TASK: All of the lines below should be copied word for word.

DATA SUPPLIED:
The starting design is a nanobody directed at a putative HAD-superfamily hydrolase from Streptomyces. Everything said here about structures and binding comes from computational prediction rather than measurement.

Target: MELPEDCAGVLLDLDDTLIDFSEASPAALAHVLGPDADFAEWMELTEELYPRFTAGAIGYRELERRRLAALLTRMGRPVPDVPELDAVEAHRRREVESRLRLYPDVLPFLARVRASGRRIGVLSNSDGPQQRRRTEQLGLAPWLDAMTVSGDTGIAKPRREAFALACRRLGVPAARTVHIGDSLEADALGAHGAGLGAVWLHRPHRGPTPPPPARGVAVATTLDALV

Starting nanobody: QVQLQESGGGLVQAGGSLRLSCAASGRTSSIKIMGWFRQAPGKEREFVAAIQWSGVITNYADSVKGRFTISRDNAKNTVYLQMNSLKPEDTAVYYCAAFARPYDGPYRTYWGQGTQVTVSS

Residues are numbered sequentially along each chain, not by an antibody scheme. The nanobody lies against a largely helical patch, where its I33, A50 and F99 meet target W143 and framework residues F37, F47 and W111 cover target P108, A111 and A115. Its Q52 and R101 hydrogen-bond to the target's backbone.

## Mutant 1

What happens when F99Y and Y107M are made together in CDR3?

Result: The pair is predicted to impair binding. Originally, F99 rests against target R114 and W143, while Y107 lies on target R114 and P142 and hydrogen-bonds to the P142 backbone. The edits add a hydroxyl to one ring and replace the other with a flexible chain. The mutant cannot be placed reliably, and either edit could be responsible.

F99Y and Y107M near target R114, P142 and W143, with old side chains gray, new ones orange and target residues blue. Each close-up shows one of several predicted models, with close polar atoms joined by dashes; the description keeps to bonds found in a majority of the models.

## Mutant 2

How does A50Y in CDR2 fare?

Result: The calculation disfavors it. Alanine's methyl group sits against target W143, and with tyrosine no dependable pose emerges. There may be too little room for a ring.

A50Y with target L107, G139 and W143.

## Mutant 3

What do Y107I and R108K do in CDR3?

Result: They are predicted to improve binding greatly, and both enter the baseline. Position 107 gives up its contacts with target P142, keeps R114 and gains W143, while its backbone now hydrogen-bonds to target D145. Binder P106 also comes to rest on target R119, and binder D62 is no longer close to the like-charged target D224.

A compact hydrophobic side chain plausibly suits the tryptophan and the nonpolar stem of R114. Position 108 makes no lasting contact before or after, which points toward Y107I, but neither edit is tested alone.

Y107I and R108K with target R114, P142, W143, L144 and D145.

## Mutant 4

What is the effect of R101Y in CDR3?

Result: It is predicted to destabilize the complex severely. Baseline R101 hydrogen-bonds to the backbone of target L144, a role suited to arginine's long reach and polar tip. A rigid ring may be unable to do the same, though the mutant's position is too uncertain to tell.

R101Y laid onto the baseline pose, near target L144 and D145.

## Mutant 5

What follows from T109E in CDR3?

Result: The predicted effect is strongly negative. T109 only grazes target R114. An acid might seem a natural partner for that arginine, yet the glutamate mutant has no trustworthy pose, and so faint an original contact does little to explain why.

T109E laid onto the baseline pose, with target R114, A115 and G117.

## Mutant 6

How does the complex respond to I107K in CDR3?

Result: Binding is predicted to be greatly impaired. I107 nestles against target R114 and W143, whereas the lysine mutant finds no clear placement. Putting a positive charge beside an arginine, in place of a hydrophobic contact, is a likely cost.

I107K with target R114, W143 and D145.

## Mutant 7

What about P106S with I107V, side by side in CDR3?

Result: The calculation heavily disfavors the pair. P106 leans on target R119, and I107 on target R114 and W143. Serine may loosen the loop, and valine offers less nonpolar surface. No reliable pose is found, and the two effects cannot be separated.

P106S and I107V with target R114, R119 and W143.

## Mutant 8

SOLUTION:
The starting design is a nanobody directed at a putative HAD-superfamily hydrolase from Streptomyces. Everything said here about structures and binding comes from computational prediction rather than measurement.

Target: MELPEDCAGVLLDLDDTLIDFSEASPAALAHVLGPDADFAEWMELTEELYPRFTAGAIGYRELERRRLAALLTRMGRPVPDVPELDAVEAHRRREVESRLRLYPDVLPFLARVRASGRRIGVLSNSDGPQQRRRTEQLGLAPWLDAMTVSGDTGIAKPRREAFALACRRLGVPAARTVHIGDSLEADALGAHGAGLGAVWLHRPHRGPTPPPPARGVAVATTLDALV

Starting nanobody: QVQLQESGGGLVQAGGSLRLSCAASGRTSSIKIMGWFRQAPGKEREFVAAIQWSGVITNYADSVKGRFTISRDNAKNTVYLQMNSLKPEDTAVYYCAAFARPYDGPYRTYWGQGTQVTVSS

Residues are numbered sequentially along each chain, not by an antibody scheme. The nanobody lies against a largely helical patch, where its I33, A50 and F99 meet target W143 and framework residues F37, F47 and W111 cover target P108, A111 and A115. Its Q52 and R101 hydrogen-bond to the target's backbone.

## Mutant 1

What happens when F99Y and Y107M are made together in CDR3?

Result: The pair is predicted to impair binding. Originally, F99 rests against target R114 and W143, while Y107 lies on target R114 and P142 and hydrogen-bonds to the P142 backbone. The edits add a hydroxyl to one ring and replace the other with a flexible chain. The mutant cannot be placed reliably, and either edit could be responsible.

F99Y and Y107M near target R114, P142 and W143, with old side chains gray, new ones orange and target residues blue. Each close-up shows one of several predicted models, with close polar atoms joined by dashes; the description keeps to bonds found in a majority of the models.

## Mutant 2

How does A50Y in CDR2 fare?

Result: The calculation disfavors it. Alanine's methyl group sits against target W143, and with tyrosine no dependable pose emerges. There may be too little room for a ring.

A50Y with target L107, G139 and W143.

## Mutant 3

What do Y107I and R108K do in CDR3?

Result: They are predicted to improve binding greatly, and both enter the baseline. Position 107 gives up its contacts with target P142, keeps R114 and gains W143, while its backbone now hydrogen-bonds to target D145. Binder P106 also comes to rest on target R119, and binder D62 is no longer close to the like-charged target D224.

A compact hydrophobic side chain plausibly suits the tryptophan and the nonpolar stem of R114. Position 108 makes no lasting contact before or after, which points toward Y107I, but neither edit is tested alone.

Y107I and R108K with target R114, P142, W143, L144 and D145.

## Mutant 4

What is the effect of R101Y in CDR3?

Result: It is predicted to destabilize the complex severely. Baseline R101 hydrogen-bonds to the backbone of target L144, a role suited to arginine's long reach and polar tip. A rigid ring may be unable to do the same, though the mutant's position is too uncertain to tell.

R101Y laid onto the baseline pose, near target L144 and D145.

## Mutant 5

What follows from T109E in CDR3?

Result: The predicted effect is strongly negative. T109 only grazes target R114. An acid might seem a natural partner for that arginine, yet the glutamate mutant has no trustworthy pose, and so faint an original contact does little to explain why.

T109E laid onto the baseline pose, with target R114, A115 and G117.

## Mutant 6

How does the complex respond to I107K in CDR3?

Result: Binding is predicted to be greatly impaired. I107 nestles against target R114 and W143, whereas the lysine mutant finds no clear placement. Putting a positive charge beside an arginine, in place of a hydrophobic contact, is a likely cost.

I107K with target R114, W143 and D145.

## Mutant 7

What about P106S with I107V, side by side in CDR3?

Result: The calculation heavily disfavors the pair. P106 leans on target R119, and I107 on target R114 and W143. Serine may loosen the loop, and valine offers less nonpolar surface. No reliable pose is found, and the two effects cannot be separated.

P106S and I107V with target R114, R119 and W143.

## Mutant 8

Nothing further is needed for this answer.